- League: South Atlantic League
- Sport: Baseball
- Duration: April 17 – September 5
- Number of games: 140
- Number of teams: 8

Regular season
- League champions: Jacksonville Braves

Playoffs
- League champions: Jacksonville Braves
- Runners-up: Columbus Foxes

SAL seasons
- ← 19551957 →

= 1956 South Atlantic League season =

The 1956 South Atlantic League was a Class A baseball season played between April 17 and September 5. Eight teams played a 140-game schedule, with the top four teams qualifying for the playoffs.

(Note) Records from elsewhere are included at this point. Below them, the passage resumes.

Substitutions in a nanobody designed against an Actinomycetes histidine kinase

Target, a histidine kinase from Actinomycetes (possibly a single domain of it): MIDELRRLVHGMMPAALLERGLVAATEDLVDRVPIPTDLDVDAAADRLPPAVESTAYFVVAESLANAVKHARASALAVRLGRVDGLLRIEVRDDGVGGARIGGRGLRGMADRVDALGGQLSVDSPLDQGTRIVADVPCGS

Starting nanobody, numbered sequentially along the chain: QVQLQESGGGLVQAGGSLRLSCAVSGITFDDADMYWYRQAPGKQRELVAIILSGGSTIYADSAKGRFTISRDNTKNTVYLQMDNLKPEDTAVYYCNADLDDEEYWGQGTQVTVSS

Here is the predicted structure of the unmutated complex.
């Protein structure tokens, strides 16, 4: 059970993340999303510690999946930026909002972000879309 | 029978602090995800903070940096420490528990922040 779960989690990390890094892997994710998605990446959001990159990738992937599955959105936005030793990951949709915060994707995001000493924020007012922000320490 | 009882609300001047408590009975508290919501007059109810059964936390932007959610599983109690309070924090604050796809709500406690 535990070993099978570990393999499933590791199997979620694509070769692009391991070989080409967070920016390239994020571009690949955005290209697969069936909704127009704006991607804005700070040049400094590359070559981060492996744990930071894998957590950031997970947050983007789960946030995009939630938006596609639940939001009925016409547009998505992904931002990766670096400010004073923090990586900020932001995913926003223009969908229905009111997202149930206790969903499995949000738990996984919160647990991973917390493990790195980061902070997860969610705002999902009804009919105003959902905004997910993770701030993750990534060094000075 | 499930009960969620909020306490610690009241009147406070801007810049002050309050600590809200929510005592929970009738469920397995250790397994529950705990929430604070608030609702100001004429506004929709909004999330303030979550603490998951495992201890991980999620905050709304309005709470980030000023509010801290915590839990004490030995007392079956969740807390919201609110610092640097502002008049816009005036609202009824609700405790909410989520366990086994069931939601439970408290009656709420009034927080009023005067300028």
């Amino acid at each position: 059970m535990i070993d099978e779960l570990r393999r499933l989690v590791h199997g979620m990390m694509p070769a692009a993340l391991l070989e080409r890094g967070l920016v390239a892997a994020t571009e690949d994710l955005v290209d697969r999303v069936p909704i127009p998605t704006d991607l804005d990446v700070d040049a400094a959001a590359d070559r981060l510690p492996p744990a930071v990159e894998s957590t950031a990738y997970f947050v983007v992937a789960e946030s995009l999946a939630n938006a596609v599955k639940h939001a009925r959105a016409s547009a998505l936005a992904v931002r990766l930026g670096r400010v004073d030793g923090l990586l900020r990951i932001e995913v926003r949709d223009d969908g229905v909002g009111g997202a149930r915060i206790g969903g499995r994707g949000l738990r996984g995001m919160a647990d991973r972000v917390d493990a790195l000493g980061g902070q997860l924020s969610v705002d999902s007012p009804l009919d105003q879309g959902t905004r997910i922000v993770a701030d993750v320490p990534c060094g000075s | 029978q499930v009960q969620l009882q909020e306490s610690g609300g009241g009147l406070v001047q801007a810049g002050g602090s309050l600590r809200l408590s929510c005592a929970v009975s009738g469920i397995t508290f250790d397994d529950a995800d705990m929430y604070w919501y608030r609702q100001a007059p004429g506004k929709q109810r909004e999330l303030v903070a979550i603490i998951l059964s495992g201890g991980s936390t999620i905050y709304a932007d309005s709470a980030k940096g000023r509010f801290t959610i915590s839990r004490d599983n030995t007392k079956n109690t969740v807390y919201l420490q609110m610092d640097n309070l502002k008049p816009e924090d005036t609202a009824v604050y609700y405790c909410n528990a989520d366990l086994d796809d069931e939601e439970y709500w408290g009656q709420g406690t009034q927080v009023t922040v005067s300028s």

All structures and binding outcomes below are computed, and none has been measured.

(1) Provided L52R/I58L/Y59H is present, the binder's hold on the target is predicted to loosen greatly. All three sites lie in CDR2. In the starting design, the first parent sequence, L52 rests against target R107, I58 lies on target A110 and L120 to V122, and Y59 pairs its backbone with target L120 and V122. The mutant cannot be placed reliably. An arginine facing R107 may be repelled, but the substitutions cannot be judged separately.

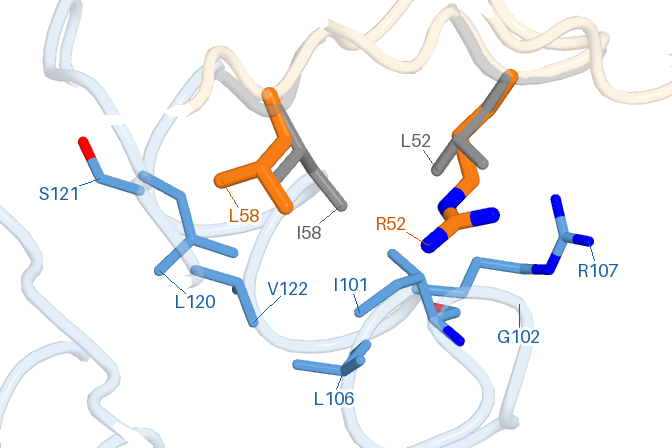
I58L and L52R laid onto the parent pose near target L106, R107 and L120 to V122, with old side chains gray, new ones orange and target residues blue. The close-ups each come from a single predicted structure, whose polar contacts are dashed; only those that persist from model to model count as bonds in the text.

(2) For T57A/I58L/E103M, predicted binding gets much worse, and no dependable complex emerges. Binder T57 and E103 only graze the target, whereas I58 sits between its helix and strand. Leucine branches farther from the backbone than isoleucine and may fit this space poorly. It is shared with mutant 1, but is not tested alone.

The Jacksonville Braves won the South Atlantic League championship, defeating the Columbus Foxes in the final round of the playoffs.

==Team changes==
- The Columbia Reds ended their affiliation with the Cincinnati Redlegs and began a new affiliation with the Kansas City Athletics. The club was renamed to the Columbia Gems.
- The Columbus Cardinals ended their affiliation with the St. Louis Cardinals and began a new affiliation with the Baltimore Orioles. The club was renamed to the Columbus Foxes.
- The Macon Peaches ended their affiliation with the Chicago Cubs and began a new affiliation with the Brooklyn Dodgers. The club was renamed to the Macon Dodgers.
- The Montgomery Rebels ended their affiliation with the Boston Red Sox and began a new affiliation with the Cleveland Indians.
- The Savannah Athletics ended their affiliation with the Kansas City Athletics and began a new affiliation with the Cincinnati Redlegs. The club was renamed to the Savannah Redlegs.

==Teams==

1956 South Atlantic League
| Team | City | MLB Affiliate | Stadium |
| Augusta Tigers | Augusta, Georgia | Detroit Tigers | Jennings Stadium |
| Charlotte Hornets | Charlotte, North Carolina | Washington Senators | Clark Griffith Park |
| Columbia Gems | Columbia, South Carolina | Kansas City Athletics | Capital City Stadium |
| Columbus Foxes | Columbus, Georgia | Baltimore Orioles | Golden Park |
| Jacksonville Braves | Jacksonville, Florida | Milwaukee Braves | Jacksonville Baseball Park |
| Macon Dodgers | Macon, Georgia | Brooklyn Dodgers | Luther Williams Field |
| Montgomery Rebels Knoxville Smokies | Montgomery, Alabama Knoxville, Tennessee | Cleveland Indians | Municipal Field Knoxville Municipal Stadium |
| Savannah Redlegs | Savannah, Georgia | Cincinnati Redlegs | Grayson Stadium |

==Regular season==
===Summary===
- The Jacksonville Braves finish the season with the best record for the first time since 1954.
- On June 18, the Montgomery Rebels relocated to Knoxville, Tennessee and were renamed to the Knoxville Smokies.

===Standings===

South Atlantic League
| Team | Win | Loss | % | GB |
| Jacksonville Braves | 87 | 53 | .621 | – |
| Columbus Foxes | 79 | 61 | .564 | 8 |
| Charlotte Hornets | 79 | 61 | .564 | 8 |
| Augusta Tigers | 74 | 66 | .529 | 13 |
| Columbia Gems | 64 | 76 | .457 | 23 |
| Macon Dodgers | 64 | 76 | .457 | 23 |
| Savannah Redlegs | 60 | 80 | .429 | 27 |
| Montgomery Rebels / Knoxville Smokies | 53 | 87 | .379 | 34 |

==League Leaders==
===Batting leaders===

| Stat | Player | Total |
|---|---|---|
| AVG | Lenny Green, Columbus Foxes | .318 |
| H | Joseph Pahr, Columbia Gems | 159 |
| R | Lenny Green, Columbus Foxes | 92 |
| 2B | Hank Moreno, Columbus Foxes Joseph Pahr, Columbia Gems | 28 |
| 3B | Danny Morejón, Savannah Redlegs | 14 |
| HR | Ed Barbarito, Jacksonville Braves | 27 |
| RBI | Ed Barbarito, Jacksonville Braves | 99 |
| SB | Danny Morejón, Savannah Redlegs | 18 |

===Pitching leaders===

| Stat | Player | Total |
|---|---|---|
| W | Juan Pizarro, Jacksonville Braves | 23 |
| ERA | John Tsitouris, Augusta Tigers | 1.51 |
| CG | Juan Pizarro, Jacksonville Braves | 27 |
| SHO | George Barker, Macon Dodgers Evelio Hernández, Charlotte Hornets Juan Pizarro, Jacksonville Braves | 6 |
| IP | Juan Pizarro, Jacksonville Braves | 274.0 |
| SO | Juan Pizarro, Jacksonville Braves | 318 |

==Playoffs==
- The Jacksonville Braves won their first South Atlantic League championship, defeating the Columbus Foxes in two games.